Good conclusions usually refer back to the question or title and address it directly - for example by using key words from the title.
How well do you think these conclusions address the title or question? Answering these questions should help you find out.

  1. Do they use key words from the title or question?
  2. Do they answer the question directly?
  3. Can you work out the question or title just by reading the conclusion?
  • "Discuss and evaluate the proposition that perfect competition is a more efficient market structure than monopoly."
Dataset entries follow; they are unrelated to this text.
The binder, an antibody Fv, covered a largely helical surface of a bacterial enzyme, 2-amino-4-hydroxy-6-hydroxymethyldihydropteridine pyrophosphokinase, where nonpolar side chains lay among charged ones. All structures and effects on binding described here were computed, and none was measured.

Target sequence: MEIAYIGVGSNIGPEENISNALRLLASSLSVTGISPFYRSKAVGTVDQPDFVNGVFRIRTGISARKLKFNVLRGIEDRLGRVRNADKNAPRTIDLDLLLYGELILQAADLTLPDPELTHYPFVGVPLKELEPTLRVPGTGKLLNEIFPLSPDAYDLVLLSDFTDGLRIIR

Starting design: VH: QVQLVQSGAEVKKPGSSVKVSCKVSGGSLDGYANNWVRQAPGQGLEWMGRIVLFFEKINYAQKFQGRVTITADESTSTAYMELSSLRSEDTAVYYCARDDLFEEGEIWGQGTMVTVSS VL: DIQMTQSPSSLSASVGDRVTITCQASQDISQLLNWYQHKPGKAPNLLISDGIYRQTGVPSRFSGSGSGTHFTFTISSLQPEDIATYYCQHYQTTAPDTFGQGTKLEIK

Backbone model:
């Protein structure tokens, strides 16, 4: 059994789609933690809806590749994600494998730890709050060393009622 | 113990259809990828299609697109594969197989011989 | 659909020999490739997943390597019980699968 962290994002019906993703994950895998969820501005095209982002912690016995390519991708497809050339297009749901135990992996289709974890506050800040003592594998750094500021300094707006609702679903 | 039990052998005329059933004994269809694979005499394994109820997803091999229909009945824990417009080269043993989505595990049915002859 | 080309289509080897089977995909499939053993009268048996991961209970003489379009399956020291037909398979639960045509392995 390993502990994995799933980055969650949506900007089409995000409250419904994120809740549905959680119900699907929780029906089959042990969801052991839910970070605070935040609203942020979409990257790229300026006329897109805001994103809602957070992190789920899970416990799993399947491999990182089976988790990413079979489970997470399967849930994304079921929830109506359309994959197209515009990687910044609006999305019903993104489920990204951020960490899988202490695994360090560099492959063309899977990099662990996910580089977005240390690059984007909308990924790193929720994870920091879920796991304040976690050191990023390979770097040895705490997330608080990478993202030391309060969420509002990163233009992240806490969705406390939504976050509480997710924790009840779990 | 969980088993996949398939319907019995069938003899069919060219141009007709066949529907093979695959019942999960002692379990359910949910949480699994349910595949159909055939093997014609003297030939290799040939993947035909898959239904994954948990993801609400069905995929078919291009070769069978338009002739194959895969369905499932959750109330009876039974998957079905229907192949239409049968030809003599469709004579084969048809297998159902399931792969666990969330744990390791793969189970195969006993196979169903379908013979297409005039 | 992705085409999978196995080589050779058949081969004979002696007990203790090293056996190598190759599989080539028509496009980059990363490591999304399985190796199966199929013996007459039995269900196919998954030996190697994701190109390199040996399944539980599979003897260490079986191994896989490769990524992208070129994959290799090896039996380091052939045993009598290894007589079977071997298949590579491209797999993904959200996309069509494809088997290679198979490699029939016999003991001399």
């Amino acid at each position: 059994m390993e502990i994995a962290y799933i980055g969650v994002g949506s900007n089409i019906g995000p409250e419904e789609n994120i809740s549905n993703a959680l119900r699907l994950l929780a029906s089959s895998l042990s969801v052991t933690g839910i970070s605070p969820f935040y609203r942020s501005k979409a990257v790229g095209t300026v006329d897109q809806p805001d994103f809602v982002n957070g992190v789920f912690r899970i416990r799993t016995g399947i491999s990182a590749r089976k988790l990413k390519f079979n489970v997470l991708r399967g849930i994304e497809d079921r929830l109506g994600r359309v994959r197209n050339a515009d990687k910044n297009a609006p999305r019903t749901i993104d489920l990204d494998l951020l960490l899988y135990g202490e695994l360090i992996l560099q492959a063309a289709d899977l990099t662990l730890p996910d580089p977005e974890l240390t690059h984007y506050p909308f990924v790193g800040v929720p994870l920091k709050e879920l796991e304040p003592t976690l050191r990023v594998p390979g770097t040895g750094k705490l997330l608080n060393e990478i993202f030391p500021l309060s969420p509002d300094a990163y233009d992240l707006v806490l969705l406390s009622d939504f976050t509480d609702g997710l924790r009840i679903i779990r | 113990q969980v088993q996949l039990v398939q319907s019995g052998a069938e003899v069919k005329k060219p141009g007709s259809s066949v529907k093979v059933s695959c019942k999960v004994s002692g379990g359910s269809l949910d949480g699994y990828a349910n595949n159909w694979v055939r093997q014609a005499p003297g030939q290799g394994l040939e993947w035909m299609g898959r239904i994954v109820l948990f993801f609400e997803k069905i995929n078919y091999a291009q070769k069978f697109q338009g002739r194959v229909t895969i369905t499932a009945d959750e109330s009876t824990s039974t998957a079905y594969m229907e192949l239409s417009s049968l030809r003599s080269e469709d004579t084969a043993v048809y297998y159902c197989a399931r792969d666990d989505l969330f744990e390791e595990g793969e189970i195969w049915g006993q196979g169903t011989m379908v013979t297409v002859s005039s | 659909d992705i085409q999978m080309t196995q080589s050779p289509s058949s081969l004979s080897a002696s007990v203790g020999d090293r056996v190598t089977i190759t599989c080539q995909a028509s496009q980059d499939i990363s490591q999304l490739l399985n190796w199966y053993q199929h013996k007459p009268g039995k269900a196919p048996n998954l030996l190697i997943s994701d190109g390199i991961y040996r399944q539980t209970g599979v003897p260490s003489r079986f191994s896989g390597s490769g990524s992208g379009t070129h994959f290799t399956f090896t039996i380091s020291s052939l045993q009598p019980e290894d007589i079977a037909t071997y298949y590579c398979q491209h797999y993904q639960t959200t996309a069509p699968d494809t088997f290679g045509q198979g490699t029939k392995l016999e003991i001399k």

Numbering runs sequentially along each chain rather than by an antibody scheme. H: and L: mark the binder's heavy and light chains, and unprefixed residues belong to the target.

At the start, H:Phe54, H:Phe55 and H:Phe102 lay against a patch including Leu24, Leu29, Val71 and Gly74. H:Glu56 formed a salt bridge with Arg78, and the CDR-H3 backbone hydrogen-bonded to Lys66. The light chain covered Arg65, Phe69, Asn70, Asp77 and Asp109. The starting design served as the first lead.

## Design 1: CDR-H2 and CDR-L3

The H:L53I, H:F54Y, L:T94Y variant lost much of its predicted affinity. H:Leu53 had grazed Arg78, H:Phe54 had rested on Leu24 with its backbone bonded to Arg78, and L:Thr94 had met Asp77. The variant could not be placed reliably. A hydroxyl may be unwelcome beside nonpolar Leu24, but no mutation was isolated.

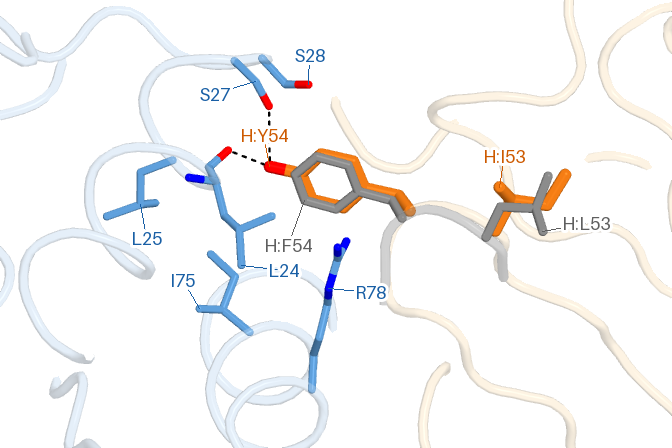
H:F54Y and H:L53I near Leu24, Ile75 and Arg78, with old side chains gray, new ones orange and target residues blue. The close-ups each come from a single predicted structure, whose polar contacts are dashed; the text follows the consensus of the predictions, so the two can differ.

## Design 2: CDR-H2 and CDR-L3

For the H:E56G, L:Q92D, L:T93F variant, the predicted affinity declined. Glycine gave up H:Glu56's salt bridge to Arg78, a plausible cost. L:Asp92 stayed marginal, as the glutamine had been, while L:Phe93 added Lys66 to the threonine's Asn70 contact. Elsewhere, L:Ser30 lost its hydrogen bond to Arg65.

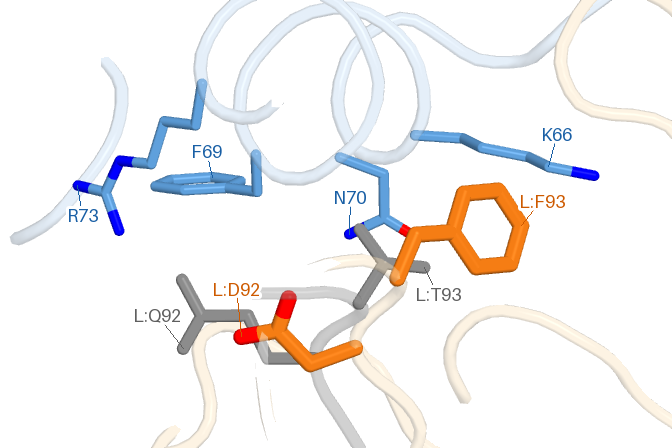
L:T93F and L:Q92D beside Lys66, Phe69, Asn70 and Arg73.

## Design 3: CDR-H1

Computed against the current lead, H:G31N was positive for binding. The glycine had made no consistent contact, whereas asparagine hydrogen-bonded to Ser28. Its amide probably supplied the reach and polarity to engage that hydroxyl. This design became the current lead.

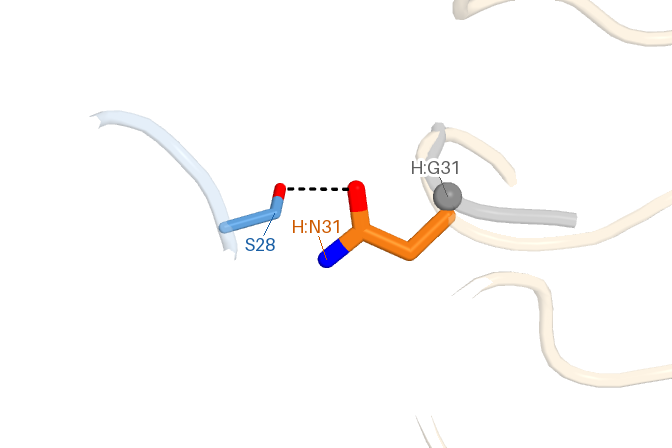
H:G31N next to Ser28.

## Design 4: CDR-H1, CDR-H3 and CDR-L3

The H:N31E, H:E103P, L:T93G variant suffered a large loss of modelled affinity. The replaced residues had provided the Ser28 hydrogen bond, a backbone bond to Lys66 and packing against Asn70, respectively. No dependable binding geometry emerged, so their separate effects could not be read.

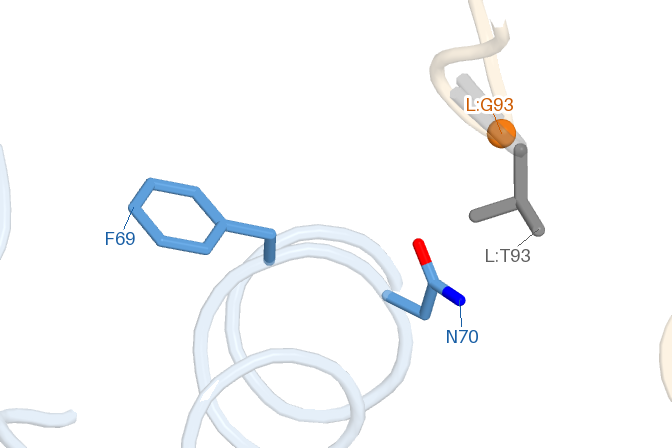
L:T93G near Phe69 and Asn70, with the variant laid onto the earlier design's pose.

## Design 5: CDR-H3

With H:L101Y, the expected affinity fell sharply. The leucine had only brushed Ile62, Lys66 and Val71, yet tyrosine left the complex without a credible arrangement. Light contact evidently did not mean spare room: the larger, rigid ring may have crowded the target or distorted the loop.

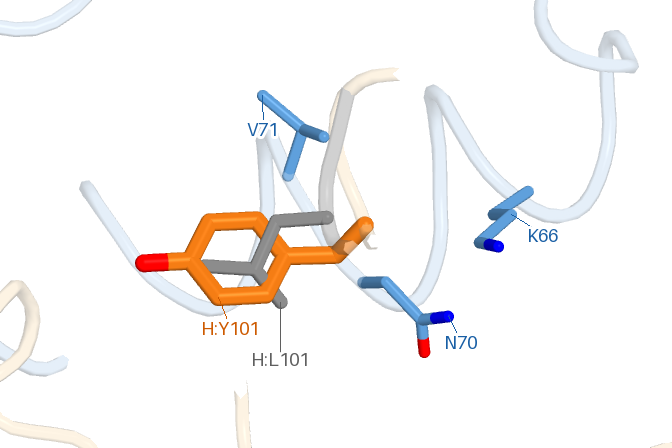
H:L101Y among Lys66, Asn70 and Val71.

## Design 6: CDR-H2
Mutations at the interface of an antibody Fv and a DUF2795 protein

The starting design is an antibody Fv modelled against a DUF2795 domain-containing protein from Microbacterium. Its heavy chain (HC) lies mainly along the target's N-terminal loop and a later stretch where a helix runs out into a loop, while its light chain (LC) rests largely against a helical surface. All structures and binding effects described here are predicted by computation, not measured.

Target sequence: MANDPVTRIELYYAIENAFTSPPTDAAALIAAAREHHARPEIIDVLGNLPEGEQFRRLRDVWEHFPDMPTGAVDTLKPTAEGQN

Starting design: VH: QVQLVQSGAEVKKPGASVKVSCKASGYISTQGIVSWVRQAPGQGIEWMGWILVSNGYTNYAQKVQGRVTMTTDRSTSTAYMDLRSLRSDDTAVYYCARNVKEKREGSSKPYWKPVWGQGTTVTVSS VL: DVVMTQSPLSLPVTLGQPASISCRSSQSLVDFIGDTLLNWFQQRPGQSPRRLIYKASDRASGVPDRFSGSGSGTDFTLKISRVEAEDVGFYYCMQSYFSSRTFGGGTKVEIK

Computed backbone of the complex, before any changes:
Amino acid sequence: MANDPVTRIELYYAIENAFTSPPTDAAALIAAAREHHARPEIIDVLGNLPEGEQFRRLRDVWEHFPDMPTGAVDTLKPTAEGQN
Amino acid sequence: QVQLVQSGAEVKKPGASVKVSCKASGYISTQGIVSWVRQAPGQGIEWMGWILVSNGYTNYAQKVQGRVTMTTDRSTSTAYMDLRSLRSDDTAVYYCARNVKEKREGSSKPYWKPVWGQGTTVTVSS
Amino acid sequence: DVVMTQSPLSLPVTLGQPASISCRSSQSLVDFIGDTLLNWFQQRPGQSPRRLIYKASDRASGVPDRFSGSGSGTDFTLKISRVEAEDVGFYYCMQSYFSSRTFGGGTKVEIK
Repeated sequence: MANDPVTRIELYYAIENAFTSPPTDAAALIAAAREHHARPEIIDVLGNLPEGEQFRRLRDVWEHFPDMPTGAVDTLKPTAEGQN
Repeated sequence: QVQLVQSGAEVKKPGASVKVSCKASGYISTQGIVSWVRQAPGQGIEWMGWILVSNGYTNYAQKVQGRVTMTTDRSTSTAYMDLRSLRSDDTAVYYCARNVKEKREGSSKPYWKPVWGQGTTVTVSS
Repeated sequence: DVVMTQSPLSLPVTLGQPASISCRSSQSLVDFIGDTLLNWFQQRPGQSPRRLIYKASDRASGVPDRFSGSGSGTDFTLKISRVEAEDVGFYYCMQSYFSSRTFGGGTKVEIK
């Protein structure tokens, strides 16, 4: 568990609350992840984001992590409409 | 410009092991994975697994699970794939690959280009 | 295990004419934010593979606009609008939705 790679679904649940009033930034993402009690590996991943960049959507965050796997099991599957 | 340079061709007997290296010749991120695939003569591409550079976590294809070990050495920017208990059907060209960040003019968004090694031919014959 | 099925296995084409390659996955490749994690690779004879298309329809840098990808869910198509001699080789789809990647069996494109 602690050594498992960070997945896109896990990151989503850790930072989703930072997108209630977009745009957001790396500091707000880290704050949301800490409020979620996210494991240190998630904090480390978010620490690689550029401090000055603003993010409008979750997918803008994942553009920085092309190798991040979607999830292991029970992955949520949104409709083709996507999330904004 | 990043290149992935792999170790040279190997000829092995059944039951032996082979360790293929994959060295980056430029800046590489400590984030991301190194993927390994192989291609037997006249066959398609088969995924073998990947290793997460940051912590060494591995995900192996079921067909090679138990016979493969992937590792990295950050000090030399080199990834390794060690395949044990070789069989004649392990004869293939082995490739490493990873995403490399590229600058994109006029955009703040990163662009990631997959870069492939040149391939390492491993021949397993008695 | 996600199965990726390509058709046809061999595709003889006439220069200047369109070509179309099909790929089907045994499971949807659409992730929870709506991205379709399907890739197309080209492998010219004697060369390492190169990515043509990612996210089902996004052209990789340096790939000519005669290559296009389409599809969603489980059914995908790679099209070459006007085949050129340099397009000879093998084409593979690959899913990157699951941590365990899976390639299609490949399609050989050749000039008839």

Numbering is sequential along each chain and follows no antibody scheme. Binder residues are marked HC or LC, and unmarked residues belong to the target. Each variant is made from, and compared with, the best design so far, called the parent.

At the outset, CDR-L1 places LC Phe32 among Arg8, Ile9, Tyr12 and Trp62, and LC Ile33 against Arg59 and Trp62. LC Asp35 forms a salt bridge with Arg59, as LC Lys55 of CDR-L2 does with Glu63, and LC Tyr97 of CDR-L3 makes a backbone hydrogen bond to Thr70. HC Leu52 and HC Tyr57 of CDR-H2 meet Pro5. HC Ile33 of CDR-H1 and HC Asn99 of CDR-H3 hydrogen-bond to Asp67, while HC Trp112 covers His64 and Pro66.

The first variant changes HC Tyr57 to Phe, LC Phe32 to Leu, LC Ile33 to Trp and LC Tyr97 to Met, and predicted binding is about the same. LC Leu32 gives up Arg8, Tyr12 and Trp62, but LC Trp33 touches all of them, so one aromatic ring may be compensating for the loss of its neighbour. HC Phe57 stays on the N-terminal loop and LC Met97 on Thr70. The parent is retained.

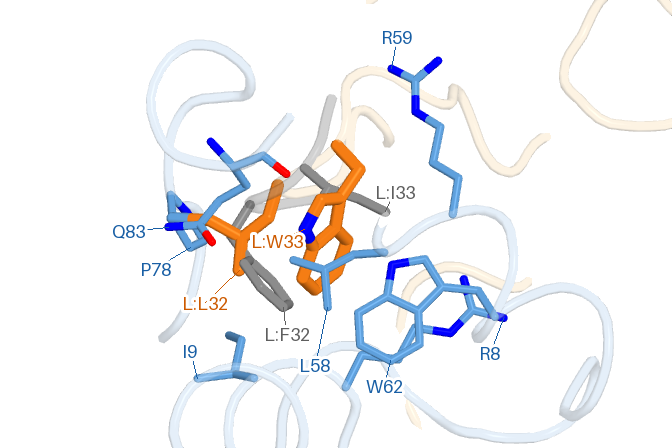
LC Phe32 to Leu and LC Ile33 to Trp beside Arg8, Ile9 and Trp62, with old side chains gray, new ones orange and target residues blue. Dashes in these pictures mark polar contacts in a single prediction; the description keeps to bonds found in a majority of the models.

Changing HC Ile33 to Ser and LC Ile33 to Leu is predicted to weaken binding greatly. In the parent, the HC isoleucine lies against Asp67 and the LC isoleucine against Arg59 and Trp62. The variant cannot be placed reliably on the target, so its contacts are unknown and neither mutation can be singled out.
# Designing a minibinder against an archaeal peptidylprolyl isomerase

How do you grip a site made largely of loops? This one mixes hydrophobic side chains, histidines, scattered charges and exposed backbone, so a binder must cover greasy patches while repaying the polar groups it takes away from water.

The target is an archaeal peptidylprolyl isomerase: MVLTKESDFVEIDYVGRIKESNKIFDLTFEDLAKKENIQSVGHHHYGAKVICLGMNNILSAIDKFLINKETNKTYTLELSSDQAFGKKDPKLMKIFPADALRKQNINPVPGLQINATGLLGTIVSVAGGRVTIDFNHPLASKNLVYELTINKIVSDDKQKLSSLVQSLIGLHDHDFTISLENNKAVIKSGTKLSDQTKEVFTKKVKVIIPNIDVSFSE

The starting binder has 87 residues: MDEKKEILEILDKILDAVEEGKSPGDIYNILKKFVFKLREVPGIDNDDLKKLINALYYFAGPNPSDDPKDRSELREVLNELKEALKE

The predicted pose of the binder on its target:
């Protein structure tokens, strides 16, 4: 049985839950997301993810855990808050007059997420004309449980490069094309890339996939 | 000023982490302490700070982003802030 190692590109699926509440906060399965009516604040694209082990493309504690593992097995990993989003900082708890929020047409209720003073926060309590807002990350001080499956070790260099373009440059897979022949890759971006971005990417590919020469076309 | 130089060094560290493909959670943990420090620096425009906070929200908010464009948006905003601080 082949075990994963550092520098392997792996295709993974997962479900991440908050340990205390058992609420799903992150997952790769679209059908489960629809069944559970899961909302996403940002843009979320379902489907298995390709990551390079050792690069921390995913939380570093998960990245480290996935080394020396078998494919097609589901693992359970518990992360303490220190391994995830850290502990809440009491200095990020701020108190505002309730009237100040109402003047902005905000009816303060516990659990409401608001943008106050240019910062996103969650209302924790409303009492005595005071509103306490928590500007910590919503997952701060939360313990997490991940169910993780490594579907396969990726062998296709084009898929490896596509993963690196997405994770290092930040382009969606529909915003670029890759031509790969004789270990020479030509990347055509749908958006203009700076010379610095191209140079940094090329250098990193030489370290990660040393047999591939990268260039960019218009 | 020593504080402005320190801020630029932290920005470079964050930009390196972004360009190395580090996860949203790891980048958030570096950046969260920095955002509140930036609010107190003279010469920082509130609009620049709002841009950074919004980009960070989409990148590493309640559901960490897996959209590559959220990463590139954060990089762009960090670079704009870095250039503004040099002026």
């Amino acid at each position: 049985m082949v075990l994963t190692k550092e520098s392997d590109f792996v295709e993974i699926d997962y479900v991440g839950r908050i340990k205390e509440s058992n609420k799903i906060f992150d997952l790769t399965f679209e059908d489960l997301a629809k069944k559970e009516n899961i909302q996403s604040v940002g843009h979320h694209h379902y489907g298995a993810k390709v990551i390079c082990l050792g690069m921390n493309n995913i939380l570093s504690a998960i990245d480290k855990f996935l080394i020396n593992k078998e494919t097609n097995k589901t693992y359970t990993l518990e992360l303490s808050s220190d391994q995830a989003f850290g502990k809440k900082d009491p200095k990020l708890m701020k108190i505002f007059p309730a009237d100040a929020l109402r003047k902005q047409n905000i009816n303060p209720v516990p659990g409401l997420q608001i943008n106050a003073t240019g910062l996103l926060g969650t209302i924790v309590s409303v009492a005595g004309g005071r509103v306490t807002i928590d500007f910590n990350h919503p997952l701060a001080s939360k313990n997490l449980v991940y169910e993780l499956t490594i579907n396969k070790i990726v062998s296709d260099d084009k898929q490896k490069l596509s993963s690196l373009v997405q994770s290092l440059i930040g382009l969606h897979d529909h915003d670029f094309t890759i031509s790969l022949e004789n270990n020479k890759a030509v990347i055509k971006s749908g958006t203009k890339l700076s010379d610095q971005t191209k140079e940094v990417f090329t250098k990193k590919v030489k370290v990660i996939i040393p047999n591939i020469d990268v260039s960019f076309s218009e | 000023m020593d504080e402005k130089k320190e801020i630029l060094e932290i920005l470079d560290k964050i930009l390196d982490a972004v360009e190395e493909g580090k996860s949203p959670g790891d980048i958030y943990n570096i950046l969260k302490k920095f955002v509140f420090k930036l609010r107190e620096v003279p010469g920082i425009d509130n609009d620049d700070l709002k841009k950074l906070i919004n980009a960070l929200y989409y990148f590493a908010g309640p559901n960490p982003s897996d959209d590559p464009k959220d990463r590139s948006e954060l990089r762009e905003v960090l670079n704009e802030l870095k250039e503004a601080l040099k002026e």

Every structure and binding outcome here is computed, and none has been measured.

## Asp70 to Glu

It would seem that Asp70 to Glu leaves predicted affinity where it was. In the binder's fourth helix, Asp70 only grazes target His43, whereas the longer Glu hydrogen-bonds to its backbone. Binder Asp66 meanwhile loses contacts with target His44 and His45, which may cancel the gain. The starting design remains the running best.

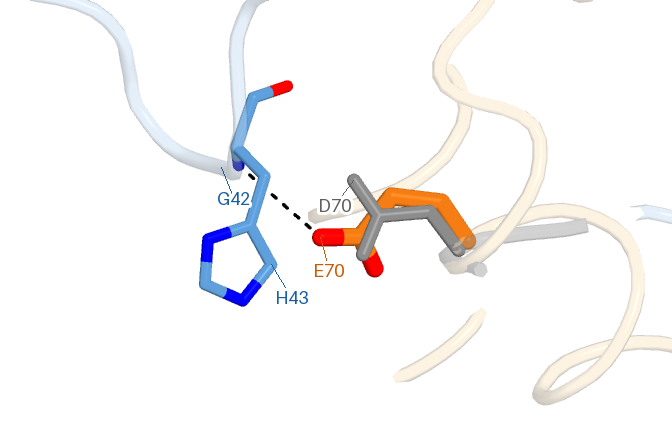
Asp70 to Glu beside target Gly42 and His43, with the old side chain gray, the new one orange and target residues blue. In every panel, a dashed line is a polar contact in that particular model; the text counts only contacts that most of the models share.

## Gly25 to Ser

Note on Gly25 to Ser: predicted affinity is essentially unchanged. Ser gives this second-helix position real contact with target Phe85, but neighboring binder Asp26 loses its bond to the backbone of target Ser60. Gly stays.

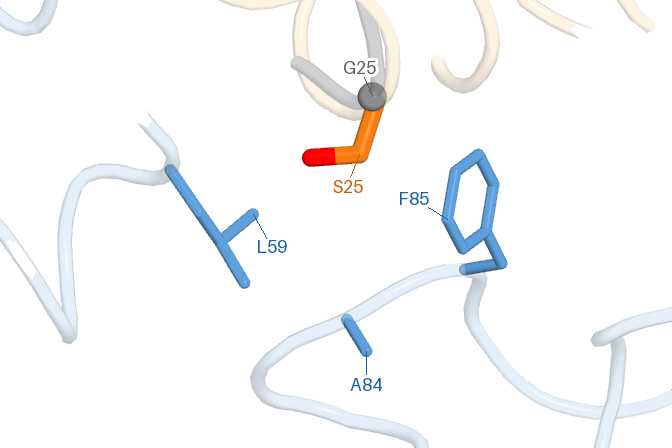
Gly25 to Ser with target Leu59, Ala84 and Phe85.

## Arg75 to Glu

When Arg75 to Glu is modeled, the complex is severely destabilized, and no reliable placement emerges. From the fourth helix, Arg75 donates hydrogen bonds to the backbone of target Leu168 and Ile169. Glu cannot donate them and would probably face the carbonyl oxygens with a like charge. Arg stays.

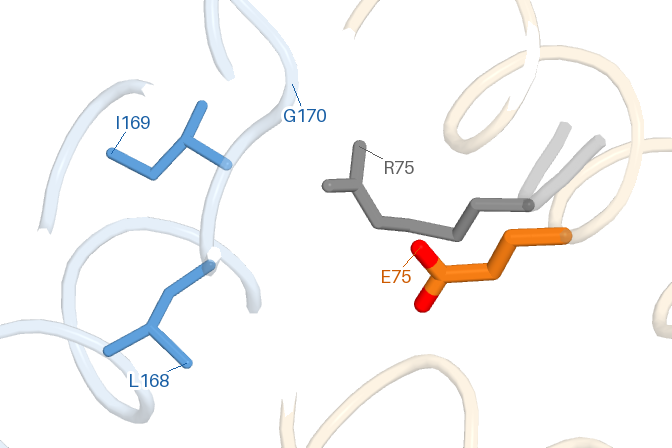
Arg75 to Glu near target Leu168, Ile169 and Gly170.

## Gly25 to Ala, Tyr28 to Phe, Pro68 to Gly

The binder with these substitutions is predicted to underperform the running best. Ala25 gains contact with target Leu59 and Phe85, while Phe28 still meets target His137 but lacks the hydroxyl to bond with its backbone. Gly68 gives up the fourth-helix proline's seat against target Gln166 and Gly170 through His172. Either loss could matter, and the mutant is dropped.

    "Consequently the statement of perfect competition being more efficient than monopoly is not entirely true. In conclusion, although perfect competition is more economically and productively efficient than monopoly, monopolies have dynamical advantages. Monopolies can exploit economies of scale and economies of scopes which in theory would lower cost. Also perfect competition doesn't include externalities in which case it wouldn't be efficient. Even though it is almost impossible to have a pure monopoly or a pure perfect competition market structure in an economy, perfect competition seems to have an advantage regarding static efficiency over monopoly. The question now is whether a perfect competition market model is more desirable over a monopoly market model. Economics Essay By: Santiago Caicedo 10-5 Topic: Perfect competition and Monopoly. Research question: "Discuss and evaluate the proposition that perfect competition is a more efficient market structure than monopoly". 1 ROY J. RUFFIN, PAUL R. GREGORY, "Principles of Economics" Chapter 30 pg.563 Fifth Edition 2 ROY J. RUFFIN, PAUL R. GREGORY, "Principles of Economics" Chapter 30 pg.566 Fifth Edition 3 ROY J. RUFFIN, PAUL R. GREGORY, "Principles of Economics" Chapter 30 pg.610 Fifth Edition 4 ANNE KRUEGER, "The Political Economy of the Rent-Seeking Society." American Economic Review 64 (June 1974). 5 HARVEY LEIBENSTEIN, "Allocative Efficiency vs X-Inefficiency", American Economic Review56(June 1966)"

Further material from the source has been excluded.